What you need to do:
For the entries below, repeat exactly each line starting with the one that contains "Y59R and T61W near" and going on through the one that contains "The I58V/E62A mutant", and no others.

** Exercise materials follows **

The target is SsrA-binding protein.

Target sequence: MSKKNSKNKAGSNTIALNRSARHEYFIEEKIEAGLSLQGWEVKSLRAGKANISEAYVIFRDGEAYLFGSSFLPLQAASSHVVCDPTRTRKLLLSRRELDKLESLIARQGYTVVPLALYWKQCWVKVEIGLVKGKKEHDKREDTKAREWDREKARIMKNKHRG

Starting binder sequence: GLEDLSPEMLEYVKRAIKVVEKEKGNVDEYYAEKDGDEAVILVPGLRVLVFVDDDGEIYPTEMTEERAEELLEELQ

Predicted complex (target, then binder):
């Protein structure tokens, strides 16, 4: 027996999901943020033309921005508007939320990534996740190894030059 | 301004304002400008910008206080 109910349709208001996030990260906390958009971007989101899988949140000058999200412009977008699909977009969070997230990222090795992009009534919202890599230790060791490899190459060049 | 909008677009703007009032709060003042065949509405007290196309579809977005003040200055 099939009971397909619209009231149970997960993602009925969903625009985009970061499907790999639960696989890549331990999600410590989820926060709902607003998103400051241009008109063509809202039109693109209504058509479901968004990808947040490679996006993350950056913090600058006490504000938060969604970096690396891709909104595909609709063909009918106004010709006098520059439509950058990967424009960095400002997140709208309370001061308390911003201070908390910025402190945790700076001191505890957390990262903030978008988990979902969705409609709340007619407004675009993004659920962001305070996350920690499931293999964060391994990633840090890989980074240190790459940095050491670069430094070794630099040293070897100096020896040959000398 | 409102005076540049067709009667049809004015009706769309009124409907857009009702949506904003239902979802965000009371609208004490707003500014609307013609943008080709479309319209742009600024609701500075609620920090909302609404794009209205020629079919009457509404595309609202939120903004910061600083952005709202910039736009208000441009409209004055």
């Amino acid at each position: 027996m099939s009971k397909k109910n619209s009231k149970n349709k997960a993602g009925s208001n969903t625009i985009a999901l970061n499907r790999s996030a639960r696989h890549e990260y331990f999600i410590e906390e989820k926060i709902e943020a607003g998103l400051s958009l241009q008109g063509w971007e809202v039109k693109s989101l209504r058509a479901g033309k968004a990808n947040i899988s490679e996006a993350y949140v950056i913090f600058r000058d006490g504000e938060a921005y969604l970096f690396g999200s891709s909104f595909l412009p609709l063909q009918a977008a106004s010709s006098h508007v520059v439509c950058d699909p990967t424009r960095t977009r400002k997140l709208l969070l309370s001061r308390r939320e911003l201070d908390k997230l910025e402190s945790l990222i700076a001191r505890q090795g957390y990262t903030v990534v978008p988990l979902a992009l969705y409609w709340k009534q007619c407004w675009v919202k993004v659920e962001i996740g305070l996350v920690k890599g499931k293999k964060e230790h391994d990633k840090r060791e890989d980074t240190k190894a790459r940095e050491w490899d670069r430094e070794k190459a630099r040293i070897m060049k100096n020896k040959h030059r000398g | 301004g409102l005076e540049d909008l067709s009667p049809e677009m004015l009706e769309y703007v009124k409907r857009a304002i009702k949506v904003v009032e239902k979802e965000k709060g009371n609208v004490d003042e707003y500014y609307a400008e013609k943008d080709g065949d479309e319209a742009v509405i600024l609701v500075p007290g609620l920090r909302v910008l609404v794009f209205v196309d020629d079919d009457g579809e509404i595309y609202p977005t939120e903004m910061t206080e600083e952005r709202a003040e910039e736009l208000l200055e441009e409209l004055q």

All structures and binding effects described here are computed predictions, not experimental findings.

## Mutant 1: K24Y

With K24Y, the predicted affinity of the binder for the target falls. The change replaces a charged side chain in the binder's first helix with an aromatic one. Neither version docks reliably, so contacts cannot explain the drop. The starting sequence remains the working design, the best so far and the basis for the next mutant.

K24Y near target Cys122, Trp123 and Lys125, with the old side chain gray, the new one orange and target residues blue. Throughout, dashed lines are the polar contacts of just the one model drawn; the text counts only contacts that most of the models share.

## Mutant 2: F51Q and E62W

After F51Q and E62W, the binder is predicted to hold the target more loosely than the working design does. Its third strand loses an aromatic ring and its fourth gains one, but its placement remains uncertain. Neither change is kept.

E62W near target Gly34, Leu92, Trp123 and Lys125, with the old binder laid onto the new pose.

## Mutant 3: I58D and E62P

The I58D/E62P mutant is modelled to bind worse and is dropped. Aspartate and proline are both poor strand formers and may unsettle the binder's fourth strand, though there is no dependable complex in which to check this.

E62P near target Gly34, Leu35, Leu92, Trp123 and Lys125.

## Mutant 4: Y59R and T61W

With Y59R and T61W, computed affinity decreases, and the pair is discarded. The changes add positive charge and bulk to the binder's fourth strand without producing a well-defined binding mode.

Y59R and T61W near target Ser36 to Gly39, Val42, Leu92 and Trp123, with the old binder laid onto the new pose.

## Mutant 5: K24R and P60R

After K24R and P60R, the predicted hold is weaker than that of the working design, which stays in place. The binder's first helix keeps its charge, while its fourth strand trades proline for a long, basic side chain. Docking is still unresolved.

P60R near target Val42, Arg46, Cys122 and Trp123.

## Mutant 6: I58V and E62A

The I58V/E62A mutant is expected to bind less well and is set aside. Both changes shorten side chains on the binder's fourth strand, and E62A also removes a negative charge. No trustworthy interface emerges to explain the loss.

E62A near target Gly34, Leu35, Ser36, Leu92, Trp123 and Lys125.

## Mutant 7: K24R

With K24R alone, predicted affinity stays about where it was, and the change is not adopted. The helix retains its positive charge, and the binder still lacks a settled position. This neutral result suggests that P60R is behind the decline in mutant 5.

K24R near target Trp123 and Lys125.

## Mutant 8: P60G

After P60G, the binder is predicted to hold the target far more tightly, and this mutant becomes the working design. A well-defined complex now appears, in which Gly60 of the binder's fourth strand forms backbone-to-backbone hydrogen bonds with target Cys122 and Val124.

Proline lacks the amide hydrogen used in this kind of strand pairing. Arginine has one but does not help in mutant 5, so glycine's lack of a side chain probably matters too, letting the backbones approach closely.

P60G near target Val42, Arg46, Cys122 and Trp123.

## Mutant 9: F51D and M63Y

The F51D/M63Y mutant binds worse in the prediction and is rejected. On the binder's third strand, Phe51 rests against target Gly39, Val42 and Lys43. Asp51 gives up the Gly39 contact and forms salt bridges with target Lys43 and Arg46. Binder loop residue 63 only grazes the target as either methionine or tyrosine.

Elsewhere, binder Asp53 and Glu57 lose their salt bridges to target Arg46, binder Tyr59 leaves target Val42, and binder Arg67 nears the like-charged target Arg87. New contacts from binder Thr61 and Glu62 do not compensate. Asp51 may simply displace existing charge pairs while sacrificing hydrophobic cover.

** End of Exercise materials **

Completed exercise:
Y59R and T61W near target Ser36 to Gly39, Val42, Leu92 and Trp123, with the old binder laid onto the new pose.

## Mutant 5: K24R and P60R

After K24R and P60R, the predicted hold is weaker than that of the working design, which stays in place. The binder's first helix keeps its charge, while its fourth strand trades proline for a long, basic side chain. Docking is still unresolved.

P60R near target Val42, Arg46, Cys122 and Trp123.

## Mutant 6: I58V and E62A

The I58V/E62A mutant is expected to bind less well and is set aside. Both changes shorten side chains on the binder's fourth strand, and E62A also removes a negative charge. No trustworthy interface emerges to explain the loss.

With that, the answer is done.